### WHAT THE EXERCISE ASKS
Return the data below exactly, but only from the line containing "LC Val99Leu and" through the line containing "HC Tyr54 again", with both of those lines included.

### SUPPLIED INFORMATION
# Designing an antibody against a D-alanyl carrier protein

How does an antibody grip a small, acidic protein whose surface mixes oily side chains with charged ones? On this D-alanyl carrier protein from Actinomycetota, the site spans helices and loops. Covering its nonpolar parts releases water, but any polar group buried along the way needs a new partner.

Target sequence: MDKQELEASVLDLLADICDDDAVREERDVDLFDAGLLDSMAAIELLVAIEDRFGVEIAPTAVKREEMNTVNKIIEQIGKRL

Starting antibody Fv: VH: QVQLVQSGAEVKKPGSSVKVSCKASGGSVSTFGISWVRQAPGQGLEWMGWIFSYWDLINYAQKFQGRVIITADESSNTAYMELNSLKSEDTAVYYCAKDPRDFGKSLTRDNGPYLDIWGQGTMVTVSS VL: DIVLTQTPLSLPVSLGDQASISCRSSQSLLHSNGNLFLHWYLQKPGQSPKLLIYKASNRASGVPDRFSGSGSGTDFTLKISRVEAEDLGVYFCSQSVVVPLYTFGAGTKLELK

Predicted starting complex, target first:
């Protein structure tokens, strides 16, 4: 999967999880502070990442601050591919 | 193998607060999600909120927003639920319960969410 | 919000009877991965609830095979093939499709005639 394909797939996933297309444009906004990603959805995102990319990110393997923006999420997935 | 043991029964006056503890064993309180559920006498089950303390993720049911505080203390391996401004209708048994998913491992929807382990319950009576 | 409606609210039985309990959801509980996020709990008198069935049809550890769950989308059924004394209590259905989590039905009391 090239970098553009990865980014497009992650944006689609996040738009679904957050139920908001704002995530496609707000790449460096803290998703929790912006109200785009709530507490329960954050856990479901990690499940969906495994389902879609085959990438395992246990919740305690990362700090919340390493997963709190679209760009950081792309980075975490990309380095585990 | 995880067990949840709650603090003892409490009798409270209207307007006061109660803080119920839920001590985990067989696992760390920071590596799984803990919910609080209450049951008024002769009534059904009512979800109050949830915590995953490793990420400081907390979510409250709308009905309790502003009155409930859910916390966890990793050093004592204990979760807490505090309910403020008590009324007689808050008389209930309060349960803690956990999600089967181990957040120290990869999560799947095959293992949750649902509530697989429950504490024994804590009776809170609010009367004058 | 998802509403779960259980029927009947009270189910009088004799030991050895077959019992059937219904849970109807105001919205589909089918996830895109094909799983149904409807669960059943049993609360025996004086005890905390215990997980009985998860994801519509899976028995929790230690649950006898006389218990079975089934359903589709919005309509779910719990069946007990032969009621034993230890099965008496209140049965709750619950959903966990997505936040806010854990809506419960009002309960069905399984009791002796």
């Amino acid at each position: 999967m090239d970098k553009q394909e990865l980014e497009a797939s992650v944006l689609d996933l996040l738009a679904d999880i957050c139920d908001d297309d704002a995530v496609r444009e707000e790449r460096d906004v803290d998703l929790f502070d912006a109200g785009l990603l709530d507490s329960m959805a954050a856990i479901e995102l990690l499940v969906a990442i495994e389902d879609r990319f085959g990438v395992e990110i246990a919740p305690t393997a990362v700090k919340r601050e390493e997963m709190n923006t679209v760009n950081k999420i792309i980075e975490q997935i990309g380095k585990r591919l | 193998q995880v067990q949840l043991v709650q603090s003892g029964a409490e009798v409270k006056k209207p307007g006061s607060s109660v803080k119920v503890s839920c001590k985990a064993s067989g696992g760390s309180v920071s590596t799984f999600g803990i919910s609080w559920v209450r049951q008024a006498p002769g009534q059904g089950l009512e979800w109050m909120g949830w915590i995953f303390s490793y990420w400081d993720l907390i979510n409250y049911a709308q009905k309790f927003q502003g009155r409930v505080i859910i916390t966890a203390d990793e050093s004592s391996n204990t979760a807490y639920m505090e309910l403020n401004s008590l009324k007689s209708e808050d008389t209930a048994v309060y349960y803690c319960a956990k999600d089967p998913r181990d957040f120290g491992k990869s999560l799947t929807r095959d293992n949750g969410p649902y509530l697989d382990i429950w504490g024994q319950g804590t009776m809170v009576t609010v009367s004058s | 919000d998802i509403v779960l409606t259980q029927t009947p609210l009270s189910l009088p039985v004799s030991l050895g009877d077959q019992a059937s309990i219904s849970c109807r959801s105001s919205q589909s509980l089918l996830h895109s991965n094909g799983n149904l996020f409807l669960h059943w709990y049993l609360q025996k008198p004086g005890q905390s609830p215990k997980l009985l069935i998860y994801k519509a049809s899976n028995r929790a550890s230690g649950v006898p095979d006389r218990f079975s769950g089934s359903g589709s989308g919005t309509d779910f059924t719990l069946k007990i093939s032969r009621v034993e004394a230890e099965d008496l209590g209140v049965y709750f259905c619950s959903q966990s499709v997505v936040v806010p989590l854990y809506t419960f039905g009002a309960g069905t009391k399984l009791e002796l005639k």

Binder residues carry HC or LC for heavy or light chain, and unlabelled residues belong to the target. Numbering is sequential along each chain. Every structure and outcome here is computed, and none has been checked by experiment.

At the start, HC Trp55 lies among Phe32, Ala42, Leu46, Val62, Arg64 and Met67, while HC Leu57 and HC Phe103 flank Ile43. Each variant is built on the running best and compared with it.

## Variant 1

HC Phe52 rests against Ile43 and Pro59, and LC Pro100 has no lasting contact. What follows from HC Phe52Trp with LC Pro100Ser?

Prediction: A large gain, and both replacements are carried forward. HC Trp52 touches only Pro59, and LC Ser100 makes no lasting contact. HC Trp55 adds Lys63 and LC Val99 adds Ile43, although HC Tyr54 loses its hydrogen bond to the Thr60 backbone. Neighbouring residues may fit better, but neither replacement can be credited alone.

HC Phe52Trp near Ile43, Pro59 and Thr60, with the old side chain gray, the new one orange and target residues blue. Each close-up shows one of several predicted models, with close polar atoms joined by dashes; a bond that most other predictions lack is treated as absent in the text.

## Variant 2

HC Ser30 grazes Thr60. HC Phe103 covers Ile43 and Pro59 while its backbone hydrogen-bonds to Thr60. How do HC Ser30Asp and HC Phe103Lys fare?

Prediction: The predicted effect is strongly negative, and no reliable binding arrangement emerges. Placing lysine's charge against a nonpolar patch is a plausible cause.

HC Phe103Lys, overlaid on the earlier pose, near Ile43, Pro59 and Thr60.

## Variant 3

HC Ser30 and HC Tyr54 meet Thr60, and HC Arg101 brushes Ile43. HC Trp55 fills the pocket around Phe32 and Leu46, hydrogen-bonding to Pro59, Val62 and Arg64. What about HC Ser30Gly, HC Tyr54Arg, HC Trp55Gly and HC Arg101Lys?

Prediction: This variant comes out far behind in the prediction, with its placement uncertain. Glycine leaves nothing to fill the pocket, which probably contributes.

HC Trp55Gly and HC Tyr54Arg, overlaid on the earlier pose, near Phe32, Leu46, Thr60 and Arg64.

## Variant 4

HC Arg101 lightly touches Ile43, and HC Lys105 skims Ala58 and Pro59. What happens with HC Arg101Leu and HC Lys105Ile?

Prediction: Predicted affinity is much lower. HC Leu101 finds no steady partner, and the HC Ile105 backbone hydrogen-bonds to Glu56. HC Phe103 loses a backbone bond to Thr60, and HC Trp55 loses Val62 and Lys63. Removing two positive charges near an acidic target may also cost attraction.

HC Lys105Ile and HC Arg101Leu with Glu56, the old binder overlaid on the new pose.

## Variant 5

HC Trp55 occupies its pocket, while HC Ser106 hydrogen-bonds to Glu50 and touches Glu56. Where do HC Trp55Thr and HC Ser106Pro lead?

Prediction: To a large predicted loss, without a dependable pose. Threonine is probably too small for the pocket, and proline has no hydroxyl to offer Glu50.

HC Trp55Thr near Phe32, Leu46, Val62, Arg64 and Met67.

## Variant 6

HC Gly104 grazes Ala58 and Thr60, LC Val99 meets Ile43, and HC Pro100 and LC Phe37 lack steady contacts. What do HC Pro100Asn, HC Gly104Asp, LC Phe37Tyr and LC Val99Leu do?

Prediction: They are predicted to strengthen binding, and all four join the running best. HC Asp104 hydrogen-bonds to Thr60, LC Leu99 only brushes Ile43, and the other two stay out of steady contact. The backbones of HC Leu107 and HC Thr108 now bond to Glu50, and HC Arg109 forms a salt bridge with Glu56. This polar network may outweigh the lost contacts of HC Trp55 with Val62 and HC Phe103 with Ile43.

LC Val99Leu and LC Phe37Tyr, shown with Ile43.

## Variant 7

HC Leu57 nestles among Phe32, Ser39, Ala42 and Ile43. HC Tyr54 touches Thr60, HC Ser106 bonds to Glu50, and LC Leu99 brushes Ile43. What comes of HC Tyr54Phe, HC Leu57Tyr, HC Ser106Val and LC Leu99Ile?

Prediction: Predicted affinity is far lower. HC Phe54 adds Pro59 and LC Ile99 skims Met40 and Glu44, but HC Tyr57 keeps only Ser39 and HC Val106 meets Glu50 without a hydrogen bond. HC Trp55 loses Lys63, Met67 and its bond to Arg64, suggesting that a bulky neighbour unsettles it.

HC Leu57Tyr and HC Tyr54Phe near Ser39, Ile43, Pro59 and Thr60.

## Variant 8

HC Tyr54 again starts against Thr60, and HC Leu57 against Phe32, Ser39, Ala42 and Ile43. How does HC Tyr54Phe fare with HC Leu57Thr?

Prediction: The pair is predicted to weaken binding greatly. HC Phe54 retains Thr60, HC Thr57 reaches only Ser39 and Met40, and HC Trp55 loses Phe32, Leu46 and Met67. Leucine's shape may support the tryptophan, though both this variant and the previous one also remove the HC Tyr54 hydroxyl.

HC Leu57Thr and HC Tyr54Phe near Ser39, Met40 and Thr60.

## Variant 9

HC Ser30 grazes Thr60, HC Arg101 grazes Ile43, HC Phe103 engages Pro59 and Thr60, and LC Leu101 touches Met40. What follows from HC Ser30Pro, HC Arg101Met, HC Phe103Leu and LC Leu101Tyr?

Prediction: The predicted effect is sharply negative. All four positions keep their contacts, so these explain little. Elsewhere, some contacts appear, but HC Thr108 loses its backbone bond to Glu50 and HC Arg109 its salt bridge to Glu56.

### RESPONSE TO THIS TASK
LC Val99Leu and LC Phe37Tyr, shown with Ile43.

## Variant 7

HC Leu57 nestles among Phe32, Ser39, Ala42 and Ile43. HC Tyr54 touches Thr60, HC Ser106 bonds to Glu50, and LC Leu99 brushes Ile43. What comes of HC Tyr54Phe, HC Leu57Tyr, HC Ser106Val and LC Leu99Ile?

Prediction: Predicted affinity is far lower. HC Phe54 adds Pro59 and LC Ile99 skims Met40 and Glu44, but HC Tyr57 keeps only Ser39 and HC Val106 meets Glu50 without a hydrogen bond. HC Trp55 loses Lys63, Met67 and its bond to Arg64, suggesting that a bulky neighbour unsettles it.

HC Leu57Tyr and HC Tyr54Phe near Ser39, Ile43, Pro59 and Thr60.

## Variant 8

HC Tyr54 again starts against Thr60, and HC Leu57 against Phe32, Ser39, Ala42 and Ile43. How does HC Tyr54Phe fare with HC Leu57Thr?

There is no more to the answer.